▶ **REQUIRED WORK**
What is needed is an exact copy of the line with "L:E31I near target" and all lines that follow it in the entries below, the last line included.

▶ **PROVIDED DATA**

>>

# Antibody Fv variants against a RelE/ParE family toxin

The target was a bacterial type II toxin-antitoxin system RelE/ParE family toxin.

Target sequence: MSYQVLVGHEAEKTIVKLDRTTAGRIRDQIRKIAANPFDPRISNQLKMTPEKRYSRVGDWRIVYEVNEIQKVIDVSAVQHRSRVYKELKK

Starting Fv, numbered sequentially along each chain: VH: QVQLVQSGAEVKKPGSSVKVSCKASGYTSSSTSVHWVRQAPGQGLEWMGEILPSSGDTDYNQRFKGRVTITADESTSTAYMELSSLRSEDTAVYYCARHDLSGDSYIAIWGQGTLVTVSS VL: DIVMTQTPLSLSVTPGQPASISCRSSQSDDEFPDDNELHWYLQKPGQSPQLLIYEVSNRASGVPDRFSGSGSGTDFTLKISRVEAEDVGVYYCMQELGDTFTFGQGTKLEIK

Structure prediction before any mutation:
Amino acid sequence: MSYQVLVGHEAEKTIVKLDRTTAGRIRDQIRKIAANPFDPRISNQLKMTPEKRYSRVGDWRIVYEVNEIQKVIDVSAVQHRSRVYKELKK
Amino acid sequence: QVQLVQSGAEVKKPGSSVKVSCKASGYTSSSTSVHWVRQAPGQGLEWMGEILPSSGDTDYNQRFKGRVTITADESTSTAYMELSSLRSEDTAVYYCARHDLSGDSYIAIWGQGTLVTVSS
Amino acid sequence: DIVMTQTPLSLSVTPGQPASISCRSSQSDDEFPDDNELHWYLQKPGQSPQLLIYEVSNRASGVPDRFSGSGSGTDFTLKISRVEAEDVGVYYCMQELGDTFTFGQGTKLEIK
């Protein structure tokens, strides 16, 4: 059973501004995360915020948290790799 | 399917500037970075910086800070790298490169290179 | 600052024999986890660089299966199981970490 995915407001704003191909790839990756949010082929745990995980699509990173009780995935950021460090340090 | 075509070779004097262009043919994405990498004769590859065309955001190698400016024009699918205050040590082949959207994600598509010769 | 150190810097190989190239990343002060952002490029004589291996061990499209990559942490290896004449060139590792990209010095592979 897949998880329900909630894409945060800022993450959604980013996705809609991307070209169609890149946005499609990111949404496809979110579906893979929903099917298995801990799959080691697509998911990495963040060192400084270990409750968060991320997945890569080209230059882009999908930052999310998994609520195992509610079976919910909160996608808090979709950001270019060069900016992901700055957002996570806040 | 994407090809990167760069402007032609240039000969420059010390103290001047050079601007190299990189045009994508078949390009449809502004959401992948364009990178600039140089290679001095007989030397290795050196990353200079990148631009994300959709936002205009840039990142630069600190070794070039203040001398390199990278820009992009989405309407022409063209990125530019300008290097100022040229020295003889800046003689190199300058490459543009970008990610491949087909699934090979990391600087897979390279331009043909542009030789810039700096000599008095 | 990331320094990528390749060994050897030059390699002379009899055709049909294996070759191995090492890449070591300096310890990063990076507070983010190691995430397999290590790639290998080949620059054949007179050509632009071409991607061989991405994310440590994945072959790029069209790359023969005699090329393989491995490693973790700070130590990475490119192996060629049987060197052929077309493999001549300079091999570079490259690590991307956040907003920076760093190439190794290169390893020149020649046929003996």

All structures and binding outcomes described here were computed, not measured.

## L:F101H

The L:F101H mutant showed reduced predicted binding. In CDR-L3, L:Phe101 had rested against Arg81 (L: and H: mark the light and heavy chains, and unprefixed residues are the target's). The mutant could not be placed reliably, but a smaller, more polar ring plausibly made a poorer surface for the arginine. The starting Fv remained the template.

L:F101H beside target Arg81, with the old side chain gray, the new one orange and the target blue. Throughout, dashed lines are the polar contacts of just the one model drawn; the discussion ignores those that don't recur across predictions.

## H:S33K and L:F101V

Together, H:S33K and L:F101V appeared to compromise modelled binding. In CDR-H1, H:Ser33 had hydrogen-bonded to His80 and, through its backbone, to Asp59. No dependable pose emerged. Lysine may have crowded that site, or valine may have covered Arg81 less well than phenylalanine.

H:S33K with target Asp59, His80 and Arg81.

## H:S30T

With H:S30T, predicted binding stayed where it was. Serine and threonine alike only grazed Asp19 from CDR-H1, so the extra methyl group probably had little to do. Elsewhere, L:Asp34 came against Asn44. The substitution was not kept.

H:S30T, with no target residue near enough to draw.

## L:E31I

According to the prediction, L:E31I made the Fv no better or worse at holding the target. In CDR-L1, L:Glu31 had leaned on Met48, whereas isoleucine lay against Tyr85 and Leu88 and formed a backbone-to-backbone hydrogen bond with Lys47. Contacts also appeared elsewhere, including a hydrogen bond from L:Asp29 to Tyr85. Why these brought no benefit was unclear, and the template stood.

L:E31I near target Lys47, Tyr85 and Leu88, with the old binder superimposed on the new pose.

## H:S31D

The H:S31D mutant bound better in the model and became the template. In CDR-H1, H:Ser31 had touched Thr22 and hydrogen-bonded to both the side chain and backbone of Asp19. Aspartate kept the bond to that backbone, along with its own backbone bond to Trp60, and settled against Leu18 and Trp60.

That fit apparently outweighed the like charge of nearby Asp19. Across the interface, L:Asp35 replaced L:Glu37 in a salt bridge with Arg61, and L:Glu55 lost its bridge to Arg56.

<<

▶ **RESULT FOR THIS TASK**
L:E31I near target Lys47, Tyr85 and Leu88, with the old binder superimposed on the new pose.

## H:S31D

The H:S31D mutant bound better in the model and became the template. In CDR-H1, H:Ser31 had touched Thr22 and hydrogen-bonded to both the side chain and backbone of Asp19. Aspartate kept the bond to that backbone, along with its own backbone bond to Trp60, and settled against Leu18 and Trp60.

That fit apparently outweighed the like charge of nearby Asp19. Across the interface, L:Asp35 replaced L:Glu37 in a salt bridge with Arg61, and L:Glu55 lost its bridge to Arg56.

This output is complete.